Selezione  e miglioramento genetico ci hanno messo a disposizione vacche che producono oltre 100 quintali di latte per ogni ciclo produttivo, polli capaci di trasformare i cereali in carne con un'efficienza in passato impensabile, suini che arrivano alla maturità in tempi più rapidi. Anche in campo vegetale il progresso genetico non è stato da meno. Un esempio per tutti, gli ibridi di mais dai quali si ottengono produzioni per ettaro che solo pochi anni fa sembravano fantascienza. E poi frutta dalle eccezionali doti di conservabilità, ortaggi che vantano doti di precocità straordinarie e adattamento ideale alle condizioni di coltura protetta.

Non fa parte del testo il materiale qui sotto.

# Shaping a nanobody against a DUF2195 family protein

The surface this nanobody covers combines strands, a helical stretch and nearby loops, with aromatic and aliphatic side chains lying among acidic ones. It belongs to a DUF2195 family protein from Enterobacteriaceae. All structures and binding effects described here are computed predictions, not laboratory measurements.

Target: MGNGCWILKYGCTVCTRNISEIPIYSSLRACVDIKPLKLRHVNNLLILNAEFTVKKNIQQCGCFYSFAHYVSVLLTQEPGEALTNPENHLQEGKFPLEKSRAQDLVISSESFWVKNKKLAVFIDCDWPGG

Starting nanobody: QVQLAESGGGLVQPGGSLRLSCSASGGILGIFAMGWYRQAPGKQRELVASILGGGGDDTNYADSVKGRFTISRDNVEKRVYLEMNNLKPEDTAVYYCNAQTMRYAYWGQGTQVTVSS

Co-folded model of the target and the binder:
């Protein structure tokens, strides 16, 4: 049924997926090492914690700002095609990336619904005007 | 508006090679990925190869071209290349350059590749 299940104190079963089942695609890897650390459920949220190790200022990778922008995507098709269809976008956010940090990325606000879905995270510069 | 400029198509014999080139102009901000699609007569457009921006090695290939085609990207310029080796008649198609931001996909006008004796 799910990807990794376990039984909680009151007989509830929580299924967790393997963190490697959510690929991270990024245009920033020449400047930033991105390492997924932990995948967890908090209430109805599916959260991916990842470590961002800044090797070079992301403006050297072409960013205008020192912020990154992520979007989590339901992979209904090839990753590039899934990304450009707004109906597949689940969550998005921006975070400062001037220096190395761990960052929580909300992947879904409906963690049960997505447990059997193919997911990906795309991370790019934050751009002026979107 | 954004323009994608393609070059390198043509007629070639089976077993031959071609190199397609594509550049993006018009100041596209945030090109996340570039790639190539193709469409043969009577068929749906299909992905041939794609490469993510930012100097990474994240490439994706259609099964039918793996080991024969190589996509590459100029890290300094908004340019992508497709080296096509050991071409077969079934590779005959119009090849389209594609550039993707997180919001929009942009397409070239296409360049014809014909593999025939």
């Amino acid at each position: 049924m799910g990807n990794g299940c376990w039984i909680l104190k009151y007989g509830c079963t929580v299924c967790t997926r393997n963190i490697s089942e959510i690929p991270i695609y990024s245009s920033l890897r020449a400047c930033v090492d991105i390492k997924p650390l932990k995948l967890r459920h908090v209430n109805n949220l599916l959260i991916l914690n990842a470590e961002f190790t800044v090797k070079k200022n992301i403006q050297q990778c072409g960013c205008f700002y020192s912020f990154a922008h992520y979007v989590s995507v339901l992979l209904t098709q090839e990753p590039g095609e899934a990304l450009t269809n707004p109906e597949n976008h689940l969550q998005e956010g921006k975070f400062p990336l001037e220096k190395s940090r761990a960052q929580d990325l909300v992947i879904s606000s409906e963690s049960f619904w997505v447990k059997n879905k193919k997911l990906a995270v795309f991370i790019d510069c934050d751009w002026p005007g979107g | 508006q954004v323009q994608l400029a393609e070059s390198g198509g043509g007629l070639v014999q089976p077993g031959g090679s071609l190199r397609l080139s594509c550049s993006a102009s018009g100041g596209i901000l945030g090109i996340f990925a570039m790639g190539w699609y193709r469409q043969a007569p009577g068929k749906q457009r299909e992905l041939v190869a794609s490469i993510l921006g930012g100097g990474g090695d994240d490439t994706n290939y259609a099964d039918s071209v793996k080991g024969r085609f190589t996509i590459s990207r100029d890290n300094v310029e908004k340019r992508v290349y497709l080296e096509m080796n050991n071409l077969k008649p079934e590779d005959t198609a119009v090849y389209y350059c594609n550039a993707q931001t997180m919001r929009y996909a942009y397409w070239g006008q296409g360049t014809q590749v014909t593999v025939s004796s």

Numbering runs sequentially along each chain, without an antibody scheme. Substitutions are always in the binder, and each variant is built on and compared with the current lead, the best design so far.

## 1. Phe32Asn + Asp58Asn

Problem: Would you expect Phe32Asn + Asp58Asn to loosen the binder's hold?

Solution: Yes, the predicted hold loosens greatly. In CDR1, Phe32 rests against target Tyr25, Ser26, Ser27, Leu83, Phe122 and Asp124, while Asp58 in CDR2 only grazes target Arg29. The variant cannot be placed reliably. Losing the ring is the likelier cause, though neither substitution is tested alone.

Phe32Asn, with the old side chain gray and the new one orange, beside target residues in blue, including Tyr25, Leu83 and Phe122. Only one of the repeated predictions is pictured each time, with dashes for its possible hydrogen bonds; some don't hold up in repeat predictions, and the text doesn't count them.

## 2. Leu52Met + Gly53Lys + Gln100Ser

A farne le spese sono state però le specie, le razze e le varietà che per la loro minore produttività o perché inadatte ai regimi intensivi sono state "dimenticate", messe in disparte o peggio ignorate. Basta girare per campi e stalle per rendersi conto che la gran parte del latte è prodotto da due sole razze bovine, la Frisona Italiana (di gran lunga la più diffusa) e la Bruna Italia. Le stalle da carne sono affollate di broutard francesi (incroci) e solo di rado ci si imbatte in qualche allevamento che punta sulle razze italiane. Per non parlare dei polli. Solo ibridi nei capannoni di allevamento anche se nel loro sangue c'è ancora traccia della "Livornese", ora ridotta a "reliquia" conservata solo grazie alla attività di alcuni appassionati che per hobby ne allevano preziosi esemplari.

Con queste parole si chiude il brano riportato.